倒不是洛冰河當真喜歡清靜峰。沒人會喜歡兩天一小打,三天一大打的地方。
但甯嬰嬰還在一旁看着呢。萬一她又去和沈清秋說了不該說的話,盡管可能出于好意……
素波歎了口氣,有些遺憾地點點頭:“嗯,說的也是,我随意挖人也的确不敬清靜峰了。”
甯嬰嬰對洛冰河的回答很是滿意,喜悅地攬住洛冰河親昵地蹭了一通。
洛冰河本欲躲閃卻不得,有些無奈嗔怪道:“師姐莫要與我相處太近,小心傳了病氣給你。”

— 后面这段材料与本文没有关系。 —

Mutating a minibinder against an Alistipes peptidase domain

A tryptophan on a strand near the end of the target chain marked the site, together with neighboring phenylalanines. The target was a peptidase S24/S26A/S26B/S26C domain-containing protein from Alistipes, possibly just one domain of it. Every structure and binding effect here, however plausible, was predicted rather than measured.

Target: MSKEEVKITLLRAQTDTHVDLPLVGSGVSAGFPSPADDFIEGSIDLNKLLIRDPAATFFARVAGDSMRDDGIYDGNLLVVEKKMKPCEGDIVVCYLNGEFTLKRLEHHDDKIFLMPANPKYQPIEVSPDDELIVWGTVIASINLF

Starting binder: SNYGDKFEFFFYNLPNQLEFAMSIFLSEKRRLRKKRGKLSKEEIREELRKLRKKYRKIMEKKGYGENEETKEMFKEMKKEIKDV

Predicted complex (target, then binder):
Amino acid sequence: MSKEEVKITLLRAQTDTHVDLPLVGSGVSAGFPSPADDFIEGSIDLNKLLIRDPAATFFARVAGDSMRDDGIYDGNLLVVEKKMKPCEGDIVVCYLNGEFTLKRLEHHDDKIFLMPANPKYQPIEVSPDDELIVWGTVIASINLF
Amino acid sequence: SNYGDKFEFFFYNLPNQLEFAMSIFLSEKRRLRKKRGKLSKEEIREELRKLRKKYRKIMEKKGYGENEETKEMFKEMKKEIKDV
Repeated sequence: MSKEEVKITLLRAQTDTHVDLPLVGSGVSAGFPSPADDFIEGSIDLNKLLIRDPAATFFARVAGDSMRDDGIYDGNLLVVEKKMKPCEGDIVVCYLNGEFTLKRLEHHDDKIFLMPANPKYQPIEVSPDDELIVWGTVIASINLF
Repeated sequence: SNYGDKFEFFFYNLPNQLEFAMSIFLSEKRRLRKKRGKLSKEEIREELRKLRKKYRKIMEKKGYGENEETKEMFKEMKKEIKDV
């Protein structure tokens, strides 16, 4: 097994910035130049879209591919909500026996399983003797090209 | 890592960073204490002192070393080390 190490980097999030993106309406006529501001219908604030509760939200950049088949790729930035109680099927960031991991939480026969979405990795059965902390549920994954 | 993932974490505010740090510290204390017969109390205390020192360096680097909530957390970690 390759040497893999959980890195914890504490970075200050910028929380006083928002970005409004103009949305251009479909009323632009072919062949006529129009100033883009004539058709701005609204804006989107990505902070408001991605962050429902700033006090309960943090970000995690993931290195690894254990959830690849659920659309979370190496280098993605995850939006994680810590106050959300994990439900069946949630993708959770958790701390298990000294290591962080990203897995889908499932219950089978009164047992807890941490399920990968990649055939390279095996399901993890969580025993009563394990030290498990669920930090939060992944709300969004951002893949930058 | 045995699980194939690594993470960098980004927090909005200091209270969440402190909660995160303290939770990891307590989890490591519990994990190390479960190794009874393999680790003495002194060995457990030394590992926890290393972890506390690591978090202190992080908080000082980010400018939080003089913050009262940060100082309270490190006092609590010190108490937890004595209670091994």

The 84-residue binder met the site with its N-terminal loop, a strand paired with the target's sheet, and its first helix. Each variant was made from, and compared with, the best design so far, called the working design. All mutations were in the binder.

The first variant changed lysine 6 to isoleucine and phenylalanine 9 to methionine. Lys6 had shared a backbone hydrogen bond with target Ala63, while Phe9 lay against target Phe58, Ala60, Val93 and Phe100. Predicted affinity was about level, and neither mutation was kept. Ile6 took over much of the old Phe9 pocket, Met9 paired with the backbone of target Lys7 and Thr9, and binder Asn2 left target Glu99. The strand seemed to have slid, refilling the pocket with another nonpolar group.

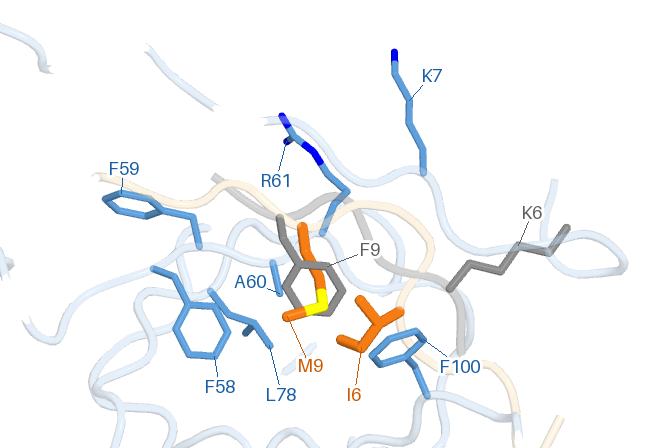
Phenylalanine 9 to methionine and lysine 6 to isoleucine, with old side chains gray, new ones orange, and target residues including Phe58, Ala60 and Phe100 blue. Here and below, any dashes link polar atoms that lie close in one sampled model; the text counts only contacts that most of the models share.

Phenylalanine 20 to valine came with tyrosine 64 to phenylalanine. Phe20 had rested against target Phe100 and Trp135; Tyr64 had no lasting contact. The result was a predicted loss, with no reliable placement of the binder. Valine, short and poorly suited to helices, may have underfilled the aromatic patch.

甯嬰嬰頗為無所顧忌,圈住洛冰河的手又緊了幾分,滿不在乎道:“那又如何,待阿洛病好了,來照顧我不就好了。”
洛冰河笑道:“師姐打的原來是這個主意。”
一旁的素波正擡眼打量這四方茅草堆的柴房,看來看去不免奇怪,便問洛冰河:“你怎麼待在這樣的地方養病?”
洛冰河一頓,想了想回答說:“師尊為了磨煉我吃苦耐勞,讓我平時都住在這裡……”
這個回答顯然讓素波大吃一驚,轉而向洛冰河身邊的甯嬰嬰求證:“沈師叔…當真一直讓洛師弟住在這種地方?”
甯嬰嬰聞言,點了點頭:“的确是這樣。不過阿洛說了,是因為師尊想要磨煉他。”
素波眼神複雜:“那也不該在這種方面磨煉啊,也太折磨人了。這樣四面透風的地方,入了夜該多冷,怪不得要染風寒。”
洛冰河眼見話題不對,趕緊擺手:“師尊自有考量,師姐還是不要過問了。”
素波聞言也不好再多問,隻好閉嘴不言。又與洛冰河囑咐了幾句,便和甯嬰嬰一塊兒離了柴房。